[RECORDS SHOWN]
---*---

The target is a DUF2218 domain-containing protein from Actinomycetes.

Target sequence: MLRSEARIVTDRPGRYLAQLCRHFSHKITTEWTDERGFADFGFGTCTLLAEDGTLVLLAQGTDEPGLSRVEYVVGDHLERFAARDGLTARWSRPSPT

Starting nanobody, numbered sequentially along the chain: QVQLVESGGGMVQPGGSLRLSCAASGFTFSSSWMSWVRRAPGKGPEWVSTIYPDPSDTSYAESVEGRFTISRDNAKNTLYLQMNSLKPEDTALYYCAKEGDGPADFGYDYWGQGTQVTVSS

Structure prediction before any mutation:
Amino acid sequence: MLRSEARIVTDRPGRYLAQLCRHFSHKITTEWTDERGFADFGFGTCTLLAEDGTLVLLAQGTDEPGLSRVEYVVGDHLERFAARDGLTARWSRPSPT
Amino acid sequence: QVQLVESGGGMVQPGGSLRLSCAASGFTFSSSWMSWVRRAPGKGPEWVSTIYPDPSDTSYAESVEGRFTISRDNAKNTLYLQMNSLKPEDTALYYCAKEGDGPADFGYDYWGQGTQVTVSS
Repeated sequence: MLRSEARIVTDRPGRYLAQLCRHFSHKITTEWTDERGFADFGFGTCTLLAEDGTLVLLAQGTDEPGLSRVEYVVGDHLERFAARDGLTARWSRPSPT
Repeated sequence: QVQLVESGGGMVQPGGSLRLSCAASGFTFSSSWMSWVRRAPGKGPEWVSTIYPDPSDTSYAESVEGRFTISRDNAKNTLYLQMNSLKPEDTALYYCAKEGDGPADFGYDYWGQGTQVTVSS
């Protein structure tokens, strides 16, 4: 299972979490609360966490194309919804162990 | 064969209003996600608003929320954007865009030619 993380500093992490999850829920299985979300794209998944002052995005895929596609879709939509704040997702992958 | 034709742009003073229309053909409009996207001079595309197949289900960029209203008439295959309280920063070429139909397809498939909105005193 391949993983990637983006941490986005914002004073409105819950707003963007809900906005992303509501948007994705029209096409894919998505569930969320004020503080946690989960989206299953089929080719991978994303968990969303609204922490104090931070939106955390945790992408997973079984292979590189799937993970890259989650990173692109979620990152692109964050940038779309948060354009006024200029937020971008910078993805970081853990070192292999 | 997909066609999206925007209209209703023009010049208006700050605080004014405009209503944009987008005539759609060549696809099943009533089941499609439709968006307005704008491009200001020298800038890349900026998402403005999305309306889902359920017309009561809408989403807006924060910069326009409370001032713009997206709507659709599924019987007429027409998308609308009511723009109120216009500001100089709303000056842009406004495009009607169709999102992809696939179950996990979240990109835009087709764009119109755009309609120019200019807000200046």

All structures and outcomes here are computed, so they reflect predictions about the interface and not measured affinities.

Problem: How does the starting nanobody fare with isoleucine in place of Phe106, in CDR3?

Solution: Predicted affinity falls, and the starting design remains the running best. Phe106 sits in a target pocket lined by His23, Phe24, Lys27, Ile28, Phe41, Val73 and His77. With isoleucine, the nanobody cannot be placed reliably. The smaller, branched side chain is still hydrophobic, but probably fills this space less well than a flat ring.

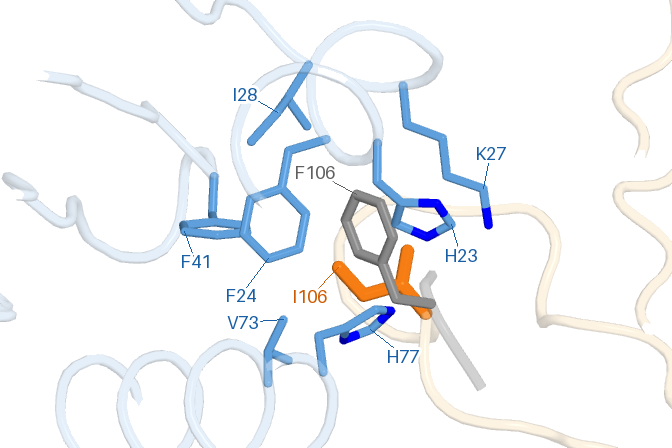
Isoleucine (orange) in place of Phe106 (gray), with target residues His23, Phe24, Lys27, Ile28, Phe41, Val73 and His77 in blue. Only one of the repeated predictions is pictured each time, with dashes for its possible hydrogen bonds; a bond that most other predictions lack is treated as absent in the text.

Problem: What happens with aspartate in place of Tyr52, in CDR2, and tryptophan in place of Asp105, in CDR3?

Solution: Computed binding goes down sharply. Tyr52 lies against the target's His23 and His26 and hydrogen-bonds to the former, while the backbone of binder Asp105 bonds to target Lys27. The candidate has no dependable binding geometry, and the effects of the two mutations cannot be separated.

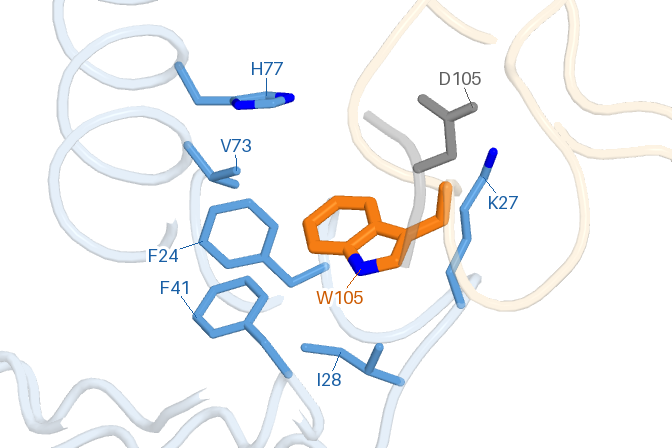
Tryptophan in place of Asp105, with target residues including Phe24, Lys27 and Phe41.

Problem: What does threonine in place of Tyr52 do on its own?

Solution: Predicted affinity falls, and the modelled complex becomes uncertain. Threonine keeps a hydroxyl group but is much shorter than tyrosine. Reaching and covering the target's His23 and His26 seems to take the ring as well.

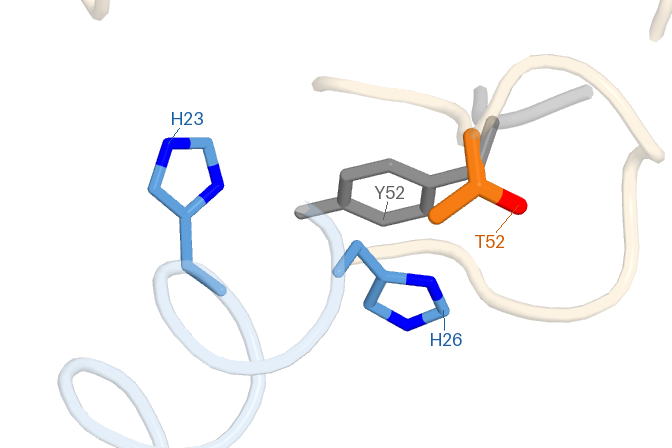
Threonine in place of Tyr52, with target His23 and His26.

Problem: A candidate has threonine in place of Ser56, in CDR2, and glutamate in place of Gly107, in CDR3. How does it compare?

---*---

[PROBLEM TO WORK ON] Output each entry verbatim; none of the pictures should be included.

[ANSWER SPACE]
The target is a DUF2218 domain-containing protein from Actinomycetes.

Target sequence: MLRSEARIVTDRPGRYLAQLCRHFSHKITTEWTDERGFADFGFGTCTLLAEDGTLVLLAQGTDEPGLSRVEYVVGDHLERFAARDGLTARWSRPSPT

Starting nanobody, numbered sequentially along the chain: QVQLVESGGGMVQPGGSLRLSCAASGFTFSSSWMSWVRRAPGKGPEWVSTIYPDPSDTSYAESVEGRFTISRDNAKNTLYLQMNSLKPEDTALYYCAKEGDGPADFGYDYWGQGTQVTVSS

Structure prediction before any mutation:
Amino acid sequence: MLRSEARIVTDRPGRYLAQLCRHFSHKITTEWTDERGFADFGFGTCTLLAEDGTLVLLAQGTDEPGLSRVEYVVGDHLERFAARDGLTARWSRPSPT
Amino acid sequence: QVQLVESGGGMVQPGGSLRLSCAASGFTFSSSWMSWVRRAPGKGPEWVSTIYPDPSDTSYAESVEGRFTISRDNAKNTLYLQMNSLKPEDTALYYCAKEGDGPADFGYDYWGQGTQVTVSS
Repeated sequence: MLRSEARIVTDRPGRYLAQLCRHFSHKITTEWTDERGFADFGFGTCTLLAEDGTLVLLAQGTDEPGLSRVEYVVGDHLERFAARDGLTARWSRPSPT
Repeated sequence: QVQLVESGGGMVQPGGSLRLSCAASGFTFSSSWMSWVRRAPGKGPEWVSTIYPDPSDTSYAESVEGRFTISRDNAKNTLYLQMNSLKPEDTALYYCAKEGDGPADFGYDYWGQGTQVTVSS
């Protein structure tokens, strides 16, 4: 299972979490609360966490194309919804162990 | 064969209003996600608003929320954007865009030619 993380500093992490999850829920299985979300794209998944002052995005895929596609879709939509704040997702992958 | 034709742009003073229309053909409009996207001079595309197949289900960029209203008439295959309280920063070429139909397809498939909105005193 391949993983990637983006941490986005914002004073409105819950707003963007809900906005992303509501948007994705029209096409894919998505569930969320004020503080946690989960989206299953089929080719991978994303968990969303609204922490104090931070939106955390945790992408997973079984292979590189799937993970890259989650990173692109979620990152692109964050940038779309948060354009006024200029937020971008910078993805970081853990070192292999 | 997909066609999206925007209209209703023009010049208006700050605080004014405009209503944009987008005539759609060549696809099943009533089941499609439709968006307005704008491009200001020298800038890349900026998402403005999305309306889902359920017309009561809408989403807006924060910069326009409370001032713009997206709507659709599924019987007429027409998308609308009511723009109120216009500001100089709303000056842009406004495009009607169709999102992809696939179950996990979240990109835009087709764009119109755009309609120019200019807000200046």

All structures and outcomes here are computed, so they reflect predictions about the interface and not measured affinities.

Problem: How does the starting nanobody fare with isoleucine in place of Phe106, in CDR3?

Solution: Predicted affinity falls, and the starting design remains the running best. Phe106 sits in a target pocket lined by His23, Phe24, Lys27, Ile28, Phe41, Val73 and His77. With isoleucine, the nanobody cannot be placed reliably. The smaller, branched side chain is still hydrophobic, but probably fills this space less well than a flat ring.

Isoleucine (orange) in place of Phe106 (gray), with target residues His23, Phe24, Lys27, Ile28, Phe41, Val73 and His77 in blue. Only one of the repeated predictions is pictured each time, with dashes for its possible hydrogen bonds; a bond that most other predictions lack is treated as absent in the text.

Problem: What happens with aspartate in place of Tyr52, in CDR2, and tryptophan in place of Asp105, in CDR3?

Solution: Computed binding goes down sharply. Tyr52 lies against the target's His23 and His26 and hydrogen-bonds to the former, while the backbone of binder Asp105 bonds to target Lys27. The candidate has no dependable binding geometry, and the effects of the two mutations cannot be separated.

Tryptophan in place of Asp105, with target residues including Phe24, Lys27 and Phe41.

Problem: What does threonine in place of Tyr52 do on its own?

Solution: Predicted affinity falls, and the modelled complex becomes uncertain. Threonine keeps a hydroxyl group but is much shorter than tyrosine. Reaching and covering the target's His23 and His26 seems to take the ring as well.

Threonine in place of Tyr52, with target His23 and His26.

Problem: A candidate has threonine in place of Ser56, in CDR2, and glutamate in place of Gly107, in CDR3. How does it compare?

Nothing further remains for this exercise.